I was walking through the rabbit-warren-like corridors of the Epworth Hospital and passed a nurses’ station at the exact moment those words were spoken, stopping me dead in my tracks. If I was in a Warner Bros cartoon, there would have been a dust and smoke cloud around me as I screeched to a halt.
‘Move on, Renz,’ said the first voice in my head.
‘Not freaking likely,’ said the louder voice.
I turned to the nurses who hadn’t noticed me yet.
‘Hi,’ I said. I was trying for sweet and polite, but could already hear the patronising tone in my voice.
They turned and looked at me.
‘Um. I just wanted to say a couple of things. Calling someone a ‘diabetic’ isn’t helpful for anyone. It labels them as their condition and I’m pretty sure that the person you are referring to is a lot more than her insulin problems. Secondly, non-compliant is a really nasty term. I’m guessing that you’ve no idea what else is going on in her life – I have no idea either – but I am pretty sure that there is a reason that she is not managing her diabetes as well as she’d probably be hoping to. Non-compliant suggests that it is a deliberate ploy to make herself unwell – which it may be and if that is the case, then that is something that needs to be addressed.’
At this point, the nurses were just looking at me with a mix of surprise, suspicion, annoyance and interest.
‘Also, to be compliant means following a defined set of rules or guidelines. Diabetes has a funny way of mocking such an idea. The rules keep changing – without notice.
‘Now, I am hoping that you wouldn’t use this language around the person you’ve been referring to when you are actually in the same room as them, but here’s the thing. You’re saying those words now, and that means that somewhere deep inside (or, probably just on the surface) that’s how you really feel.
‘No one wants to have diabetes. No one wants to be in hospital. No one wants to be so overwhelmed by diabetes that they don’t – for whatever reason – manage their condition the best way possible. But sometimes, it gets like that. The never-ending relentlessness of diabetes can be so debilitating that all self-care stops. And then, sometimes, you wind up in hospital. Four times in a month, sometimes.
‘I have diabetes. I’ve been that person you are speaking about. But I wasn’t being non-compliant. I just couldn’t cope. And I felt really bad and guilty that I couldn’t cope. So on top of feeling crap about my diabetes, I also felt crap about not looking after my diabetes.
‘So. Maybe think about what else is going on in her life. She is more than diabetes (that’s why calling her a ‘diabetic’ isn’t a great idea) and I bet she is going to respond a lot better to some kindness and concern and perhaps a suggestion she see a psychologist if she’s not already doing so. Because the judgement and judgemental language is not helping at all.’
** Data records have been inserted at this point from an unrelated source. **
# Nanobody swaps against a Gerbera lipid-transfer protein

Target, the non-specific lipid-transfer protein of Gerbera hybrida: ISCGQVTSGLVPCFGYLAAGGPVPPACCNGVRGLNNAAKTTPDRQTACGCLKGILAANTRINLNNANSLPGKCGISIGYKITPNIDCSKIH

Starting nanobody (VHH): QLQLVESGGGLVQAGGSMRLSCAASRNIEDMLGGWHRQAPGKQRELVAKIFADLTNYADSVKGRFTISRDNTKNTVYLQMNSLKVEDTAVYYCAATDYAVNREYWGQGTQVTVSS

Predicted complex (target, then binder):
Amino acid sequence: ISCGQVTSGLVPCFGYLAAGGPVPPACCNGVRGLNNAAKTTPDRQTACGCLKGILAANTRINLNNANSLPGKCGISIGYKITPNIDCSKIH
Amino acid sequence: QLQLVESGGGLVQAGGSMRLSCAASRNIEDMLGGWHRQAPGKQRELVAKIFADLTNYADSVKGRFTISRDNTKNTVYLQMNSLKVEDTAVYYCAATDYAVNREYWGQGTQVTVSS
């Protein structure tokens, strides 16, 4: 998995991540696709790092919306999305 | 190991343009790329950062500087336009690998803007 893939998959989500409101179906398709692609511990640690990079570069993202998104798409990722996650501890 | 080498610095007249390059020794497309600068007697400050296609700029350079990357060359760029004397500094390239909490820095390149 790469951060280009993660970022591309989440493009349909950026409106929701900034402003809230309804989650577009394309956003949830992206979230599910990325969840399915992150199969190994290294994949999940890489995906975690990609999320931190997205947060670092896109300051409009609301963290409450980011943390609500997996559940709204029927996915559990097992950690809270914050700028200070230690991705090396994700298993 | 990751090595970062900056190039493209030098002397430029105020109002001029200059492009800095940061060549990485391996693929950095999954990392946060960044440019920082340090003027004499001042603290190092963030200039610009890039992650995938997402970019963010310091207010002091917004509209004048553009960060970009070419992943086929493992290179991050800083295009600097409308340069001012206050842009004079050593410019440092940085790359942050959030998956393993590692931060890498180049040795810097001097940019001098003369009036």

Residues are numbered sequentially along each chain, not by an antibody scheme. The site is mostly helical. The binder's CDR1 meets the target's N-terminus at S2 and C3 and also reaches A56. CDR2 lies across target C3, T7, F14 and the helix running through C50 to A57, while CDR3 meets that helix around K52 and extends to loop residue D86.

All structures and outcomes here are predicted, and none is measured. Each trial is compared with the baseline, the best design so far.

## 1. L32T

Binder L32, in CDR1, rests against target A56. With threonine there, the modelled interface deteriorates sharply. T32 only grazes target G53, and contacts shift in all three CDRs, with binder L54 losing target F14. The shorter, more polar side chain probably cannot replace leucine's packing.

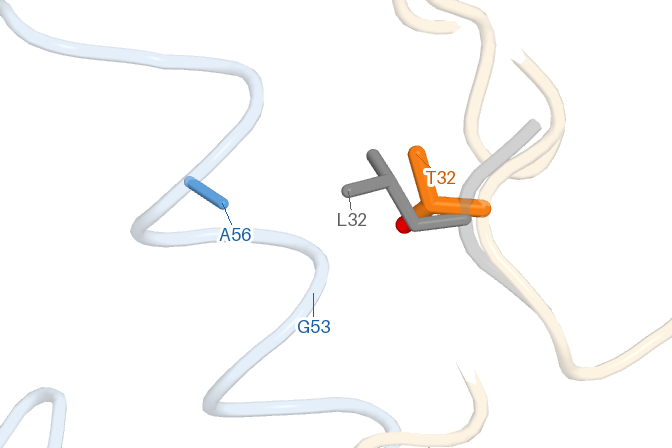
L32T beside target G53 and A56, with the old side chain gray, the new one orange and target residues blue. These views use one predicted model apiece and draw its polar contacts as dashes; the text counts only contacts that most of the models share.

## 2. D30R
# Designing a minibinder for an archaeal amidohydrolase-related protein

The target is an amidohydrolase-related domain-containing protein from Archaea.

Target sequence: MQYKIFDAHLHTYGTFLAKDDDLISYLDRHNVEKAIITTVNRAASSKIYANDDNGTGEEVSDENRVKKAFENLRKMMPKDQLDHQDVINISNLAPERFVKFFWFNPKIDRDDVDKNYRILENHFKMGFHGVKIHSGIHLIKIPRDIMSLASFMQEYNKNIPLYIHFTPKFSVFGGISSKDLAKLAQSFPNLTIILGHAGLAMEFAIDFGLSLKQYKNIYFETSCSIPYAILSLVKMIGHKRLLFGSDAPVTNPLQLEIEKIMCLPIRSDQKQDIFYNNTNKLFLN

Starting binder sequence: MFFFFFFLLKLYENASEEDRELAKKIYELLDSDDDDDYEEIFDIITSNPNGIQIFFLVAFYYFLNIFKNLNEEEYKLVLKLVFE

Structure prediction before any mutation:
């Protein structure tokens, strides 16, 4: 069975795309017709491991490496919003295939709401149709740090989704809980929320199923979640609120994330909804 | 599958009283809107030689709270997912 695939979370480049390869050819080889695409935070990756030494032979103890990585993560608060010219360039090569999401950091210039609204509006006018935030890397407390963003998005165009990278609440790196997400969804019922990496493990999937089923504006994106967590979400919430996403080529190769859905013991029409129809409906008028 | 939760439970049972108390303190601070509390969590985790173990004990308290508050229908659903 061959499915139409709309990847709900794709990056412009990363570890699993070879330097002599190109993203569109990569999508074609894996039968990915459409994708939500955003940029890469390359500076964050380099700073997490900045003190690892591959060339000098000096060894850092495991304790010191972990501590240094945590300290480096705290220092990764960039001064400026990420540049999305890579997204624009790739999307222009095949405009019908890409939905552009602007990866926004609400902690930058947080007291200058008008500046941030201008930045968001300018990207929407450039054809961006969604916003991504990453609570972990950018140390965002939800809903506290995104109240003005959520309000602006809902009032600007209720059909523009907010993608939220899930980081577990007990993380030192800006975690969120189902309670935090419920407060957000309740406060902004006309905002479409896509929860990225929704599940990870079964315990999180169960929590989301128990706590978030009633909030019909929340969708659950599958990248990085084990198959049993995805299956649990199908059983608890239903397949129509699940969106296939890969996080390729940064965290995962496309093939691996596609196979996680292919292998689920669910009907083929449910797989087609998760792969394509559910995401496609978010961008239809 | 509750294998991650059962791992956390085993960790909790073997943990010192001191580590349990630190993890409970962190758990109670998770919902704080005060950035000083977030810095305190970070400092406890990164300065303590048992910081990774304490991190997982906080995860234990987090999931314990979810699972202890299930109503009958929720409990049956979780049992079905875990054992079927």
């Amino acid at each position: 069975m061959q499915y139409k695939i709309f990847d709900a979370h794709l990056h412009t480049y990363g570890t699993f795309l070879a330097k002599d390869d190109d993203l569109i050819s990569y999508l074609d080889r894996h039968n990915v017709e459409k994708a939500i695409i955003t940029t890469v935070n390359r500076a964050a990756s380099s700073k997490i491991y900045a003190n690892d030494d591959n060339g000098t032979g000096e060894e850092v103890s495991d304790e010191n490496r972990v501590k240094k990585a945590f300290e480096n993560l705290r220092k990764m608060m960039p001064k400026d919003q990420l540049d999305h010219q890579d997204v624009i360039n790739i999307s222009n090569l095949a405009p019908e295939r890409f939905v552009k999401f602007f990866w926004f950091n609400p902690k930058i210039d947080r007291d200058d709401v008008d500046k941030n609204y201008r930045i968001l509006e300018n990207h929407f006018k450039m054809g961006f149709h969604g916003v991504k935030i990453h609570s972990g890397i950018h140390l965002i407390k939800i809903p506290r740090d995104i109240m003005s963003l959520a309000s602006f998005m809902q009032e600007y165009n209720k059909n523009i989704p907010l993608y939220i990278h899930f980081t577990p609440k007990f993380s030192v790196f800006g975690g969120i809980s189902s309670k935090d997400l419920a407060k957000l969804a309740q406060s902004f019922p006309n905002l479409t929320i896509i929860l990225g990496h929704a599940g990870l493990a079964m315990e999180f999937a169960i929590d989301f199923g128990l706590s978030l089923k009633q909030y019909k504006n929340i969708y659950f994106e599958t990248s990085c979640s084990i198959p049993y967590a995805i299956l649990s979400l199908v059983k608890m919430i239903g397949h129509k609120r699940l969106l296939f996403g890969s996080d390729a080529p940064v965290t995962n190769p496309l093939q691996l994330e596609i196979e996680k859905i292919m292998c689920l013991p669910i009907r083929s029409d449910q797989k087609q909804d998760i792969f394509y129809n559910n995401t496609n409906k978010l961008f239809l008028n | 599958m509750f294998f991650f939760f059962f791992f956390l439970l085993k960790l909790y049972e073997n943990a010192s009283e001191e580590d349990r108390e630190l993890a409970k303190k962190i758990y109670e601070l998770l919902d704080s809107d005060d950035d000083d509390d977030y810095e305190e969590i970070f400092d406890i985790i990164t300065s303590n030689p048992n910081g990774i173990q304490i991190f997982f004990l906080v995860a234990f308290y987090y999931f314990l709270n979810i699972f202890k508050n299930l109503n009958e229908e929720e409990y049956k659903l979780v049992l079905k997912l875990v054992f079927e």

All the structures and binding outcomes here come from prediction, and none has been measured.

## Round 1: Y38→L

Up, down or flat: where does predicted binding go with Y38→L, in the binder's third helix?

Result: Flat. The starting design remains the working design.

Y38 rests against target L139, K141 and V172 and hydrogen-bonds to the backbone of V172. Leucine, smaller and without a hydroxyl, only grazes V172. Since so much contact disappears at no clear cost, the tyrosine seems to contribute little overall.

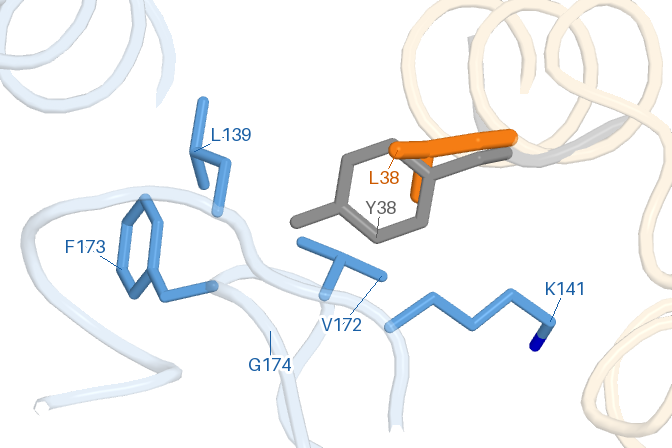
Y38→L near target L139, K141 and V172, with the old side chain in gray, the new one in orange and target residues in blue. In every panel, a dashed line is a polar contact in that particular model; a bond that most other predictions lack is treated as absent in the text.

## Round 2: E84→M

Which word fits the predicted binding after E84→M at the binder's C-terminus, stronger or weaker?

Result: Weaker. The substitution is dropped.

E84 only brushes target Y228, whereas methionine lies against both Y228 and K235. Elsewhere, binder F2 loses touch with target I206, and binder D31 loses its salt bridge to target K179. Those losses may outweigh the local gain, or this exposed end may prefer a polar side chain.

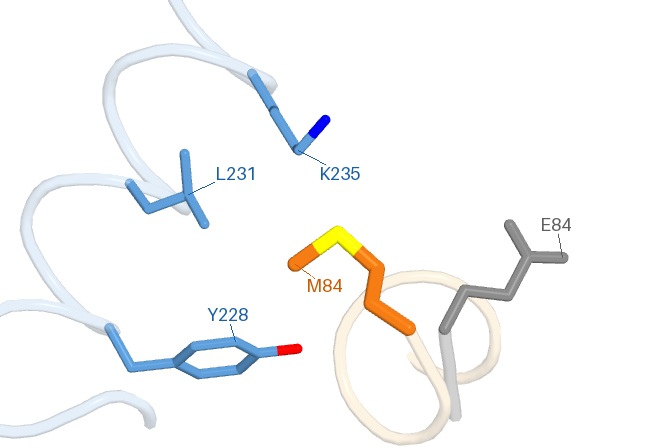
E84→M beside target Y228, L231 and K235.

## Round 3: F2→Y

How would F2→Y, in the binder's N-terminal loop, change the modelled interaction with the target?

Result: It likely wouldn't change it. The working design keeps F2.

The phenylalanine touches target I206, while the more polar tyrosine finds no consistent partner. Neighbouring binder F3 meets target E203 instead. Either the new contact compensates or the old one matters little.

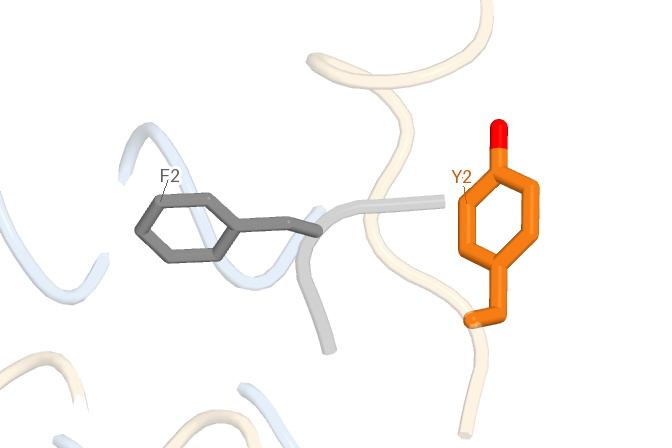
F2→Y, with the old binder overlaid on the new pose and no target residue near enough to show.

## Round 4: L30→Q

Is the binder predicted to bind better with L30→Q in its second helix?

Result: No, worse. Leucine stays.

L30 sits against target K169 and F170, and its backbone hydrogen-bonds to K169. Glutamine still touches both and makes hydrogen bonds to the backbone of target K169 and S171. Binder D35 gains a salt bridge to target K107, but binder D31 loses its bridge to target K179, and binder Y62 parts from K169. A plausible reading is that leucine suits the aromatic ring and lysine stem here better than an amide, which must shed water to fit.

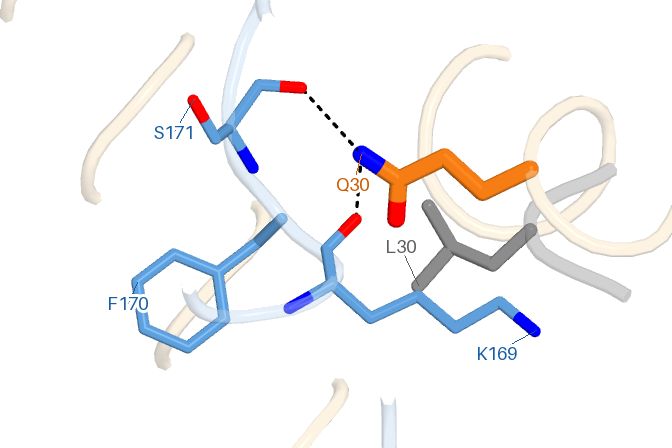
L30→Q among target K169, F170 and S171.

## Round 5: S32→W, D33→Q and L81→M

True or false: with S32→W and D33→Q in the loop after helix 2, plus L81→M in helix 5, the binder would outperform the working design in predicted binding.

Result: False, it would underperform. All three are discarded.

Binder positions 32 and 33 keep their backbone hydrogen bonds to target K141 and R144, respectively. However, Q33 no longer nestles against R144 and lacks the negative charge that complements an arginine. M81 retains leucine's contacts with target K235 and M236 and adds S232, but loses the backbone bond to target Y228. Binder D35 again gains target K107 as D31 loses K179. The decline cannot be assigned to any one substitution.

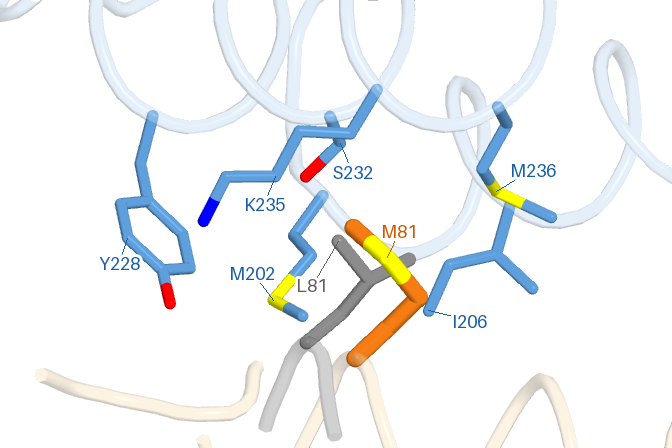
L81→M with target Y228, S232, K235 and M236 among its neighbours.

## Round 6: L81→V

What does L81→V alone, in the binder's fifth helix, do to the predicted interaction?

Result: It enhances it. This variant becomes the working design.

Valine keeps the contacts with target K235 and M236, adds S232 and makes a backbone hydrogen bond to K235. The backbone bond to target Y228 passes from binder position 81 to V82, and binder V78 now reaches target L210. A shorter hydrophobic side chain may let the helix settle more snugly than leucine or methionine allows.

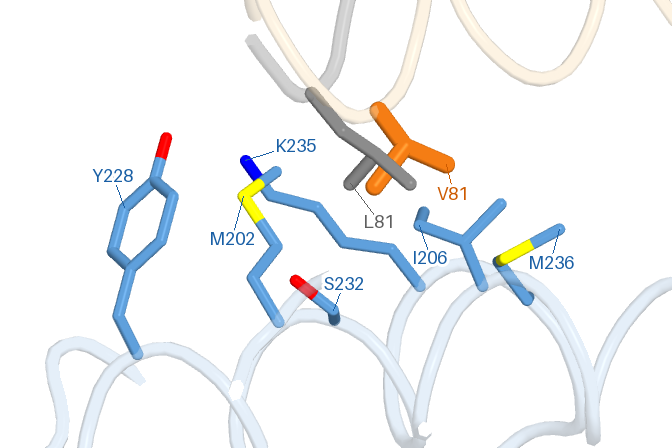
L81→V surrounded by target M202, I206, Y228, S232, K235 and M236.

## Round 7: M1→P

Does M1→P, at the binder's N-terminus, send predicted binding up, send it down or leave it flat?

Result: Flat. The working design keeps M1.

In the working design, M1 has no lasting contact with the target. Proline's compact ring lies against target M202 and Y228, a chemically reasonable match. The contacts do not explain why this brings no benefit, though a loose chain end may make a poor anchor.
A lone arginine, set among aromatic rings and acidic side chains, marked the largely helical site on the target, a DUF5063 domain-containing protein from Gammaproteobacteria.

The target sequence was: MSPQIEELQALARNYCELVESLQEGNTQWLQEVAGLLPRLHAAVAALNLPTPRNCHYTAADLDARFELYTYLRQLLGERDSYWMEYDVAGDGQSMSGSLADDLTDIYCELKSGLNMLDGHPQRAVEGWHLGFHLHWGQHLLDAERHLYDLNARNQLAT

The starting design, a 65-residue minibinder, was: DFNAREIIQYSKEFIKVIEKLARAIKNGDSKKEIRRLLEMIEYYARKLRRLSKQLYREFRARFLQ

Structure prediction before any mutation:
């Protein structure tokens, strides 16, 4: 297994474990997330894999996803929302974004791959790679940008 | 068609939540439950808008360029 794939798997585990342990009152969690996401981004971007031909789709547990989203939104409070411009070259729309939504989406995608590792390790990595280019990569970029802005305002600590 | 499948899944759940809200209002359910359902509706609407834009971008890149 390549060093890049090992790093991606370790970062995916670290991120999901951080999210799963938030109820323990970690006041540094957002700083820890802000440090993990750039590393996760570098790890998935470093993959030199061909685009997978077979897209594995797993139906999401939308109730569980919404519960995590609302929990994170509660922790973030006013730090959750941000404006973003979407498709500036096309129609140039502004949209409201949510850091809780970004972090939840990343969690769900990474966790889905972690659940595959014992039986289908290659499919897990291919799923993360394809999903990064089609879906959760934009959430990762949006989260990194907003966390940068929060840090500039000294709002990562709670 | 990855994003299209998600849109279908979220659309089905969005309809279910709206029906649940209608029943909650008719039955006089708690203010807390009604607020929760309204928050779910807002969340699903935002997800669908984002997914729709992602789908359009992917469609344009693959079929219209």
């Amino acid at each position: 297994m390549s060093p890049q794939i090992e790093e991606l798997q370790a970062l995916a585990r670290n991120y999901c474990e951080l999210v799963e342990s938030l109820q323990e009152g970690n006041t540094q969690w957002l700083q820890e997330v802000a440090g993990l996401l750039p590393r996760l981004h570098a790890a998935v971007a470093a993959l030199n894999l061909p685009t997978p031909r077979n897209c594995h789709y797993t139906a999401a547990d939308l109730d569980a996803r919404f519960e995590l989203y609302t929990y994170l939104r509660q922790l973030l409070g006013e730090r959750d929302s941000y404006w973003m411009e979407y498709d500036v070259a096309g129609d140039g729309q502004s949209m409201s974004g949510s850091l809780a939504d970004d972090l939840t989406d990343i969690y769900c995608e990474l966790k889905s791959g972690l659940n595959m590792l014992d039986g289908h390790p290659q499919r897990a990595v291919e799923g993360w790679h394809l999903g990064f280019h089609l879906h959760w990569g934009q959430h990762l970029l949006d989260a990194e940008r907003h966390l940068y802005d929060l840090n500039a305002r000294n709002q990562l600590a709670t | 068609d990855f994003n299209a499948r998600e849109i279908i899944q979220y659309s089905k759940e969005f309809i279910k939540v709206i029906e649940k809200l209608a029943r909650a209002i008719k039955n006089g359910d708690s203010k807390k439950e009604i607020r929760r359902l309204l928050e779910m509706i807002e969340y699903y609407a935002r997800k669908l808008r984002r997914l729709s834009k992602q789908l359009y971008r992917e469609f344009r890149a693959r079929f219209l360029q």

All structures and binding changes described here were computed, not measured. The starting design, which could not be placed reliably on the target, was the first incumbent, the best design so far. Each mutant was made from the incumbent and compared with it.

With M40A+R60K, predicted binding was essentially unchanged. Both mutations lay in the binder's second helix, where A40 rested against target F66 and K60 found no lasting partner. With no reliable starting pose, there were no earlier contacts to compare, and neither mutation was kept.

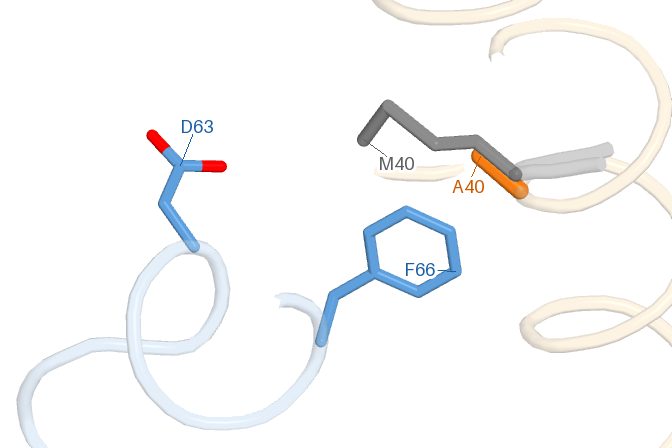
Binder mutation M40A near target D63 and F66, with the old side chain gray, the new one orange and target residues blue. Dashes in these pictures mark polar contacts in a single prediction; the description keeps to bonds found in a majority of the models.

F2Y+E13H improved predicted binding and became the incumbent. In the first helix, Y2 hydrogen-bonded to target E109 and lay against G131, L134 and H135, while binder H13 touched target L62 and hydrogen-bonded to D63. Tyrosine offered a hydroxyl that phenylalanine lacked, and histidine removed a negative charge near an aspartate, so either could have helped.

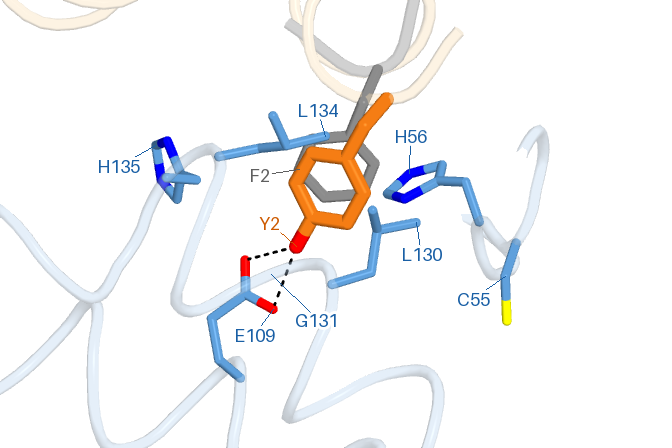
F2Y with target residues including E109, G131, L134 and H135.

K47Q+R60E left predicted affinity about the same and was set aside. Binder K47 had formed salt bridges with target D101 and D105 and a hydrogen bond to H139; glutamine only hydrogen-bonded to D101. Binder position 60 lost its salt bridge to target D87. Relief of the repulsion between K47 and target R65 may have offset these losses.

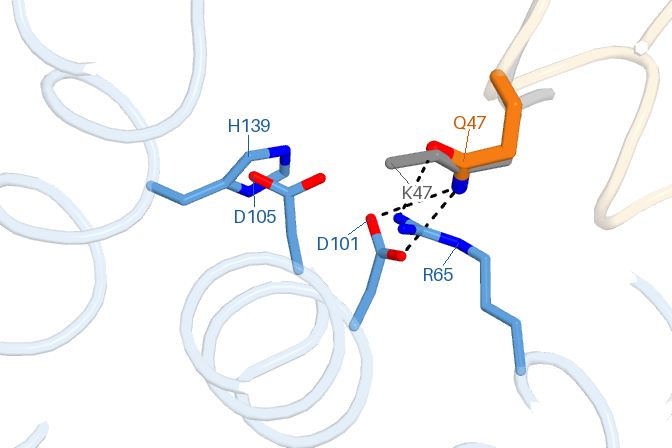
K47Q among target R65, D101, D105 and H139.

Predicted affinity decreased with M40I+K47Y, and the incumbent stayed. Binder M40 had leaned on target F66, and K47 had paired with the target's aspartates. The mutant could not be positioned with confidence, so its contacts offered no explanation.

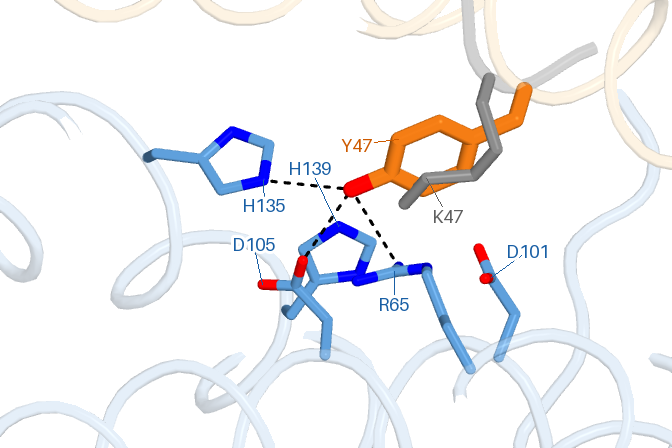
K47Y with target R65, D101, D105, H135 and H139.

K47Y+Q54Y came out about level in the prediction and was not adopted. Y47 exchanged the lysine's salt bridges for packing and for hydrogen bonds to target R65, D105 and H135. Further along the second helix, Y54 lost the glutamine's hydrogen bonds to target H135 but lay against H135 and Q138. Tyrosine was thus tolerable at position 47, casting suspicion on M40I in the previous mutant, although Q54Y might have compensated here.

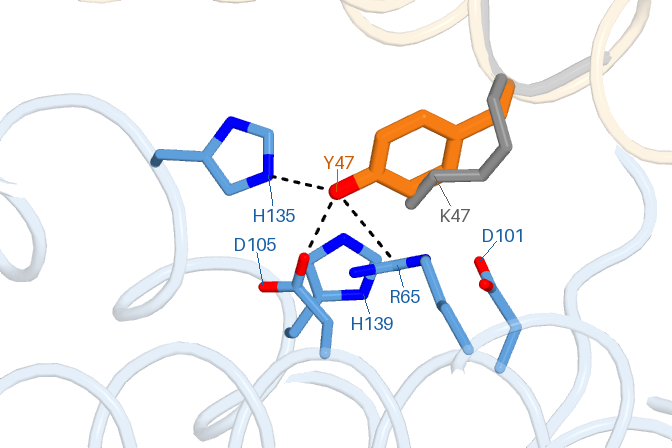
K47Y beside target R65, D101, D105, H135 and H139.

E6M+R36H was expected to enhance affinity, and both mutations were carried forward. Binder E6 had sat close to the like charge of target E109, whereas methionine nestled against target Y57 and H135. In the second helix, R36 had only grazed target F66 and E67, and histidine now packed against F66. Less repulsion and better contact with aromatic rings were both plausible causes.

I looked at both nurses. I was still using a really calm, level voice, but I could tell that they were a little annoyed. And more than a little stunned. I smiled at them.
‘Okay then. Bye.’ I started to walk off, but stopped and turned back around. ‘Oh – can you tell me how to get to room 18A please?’
Right-oh. Next up on the holiday playlist is James Taylor. Have Yourself a Merry Little Christmas.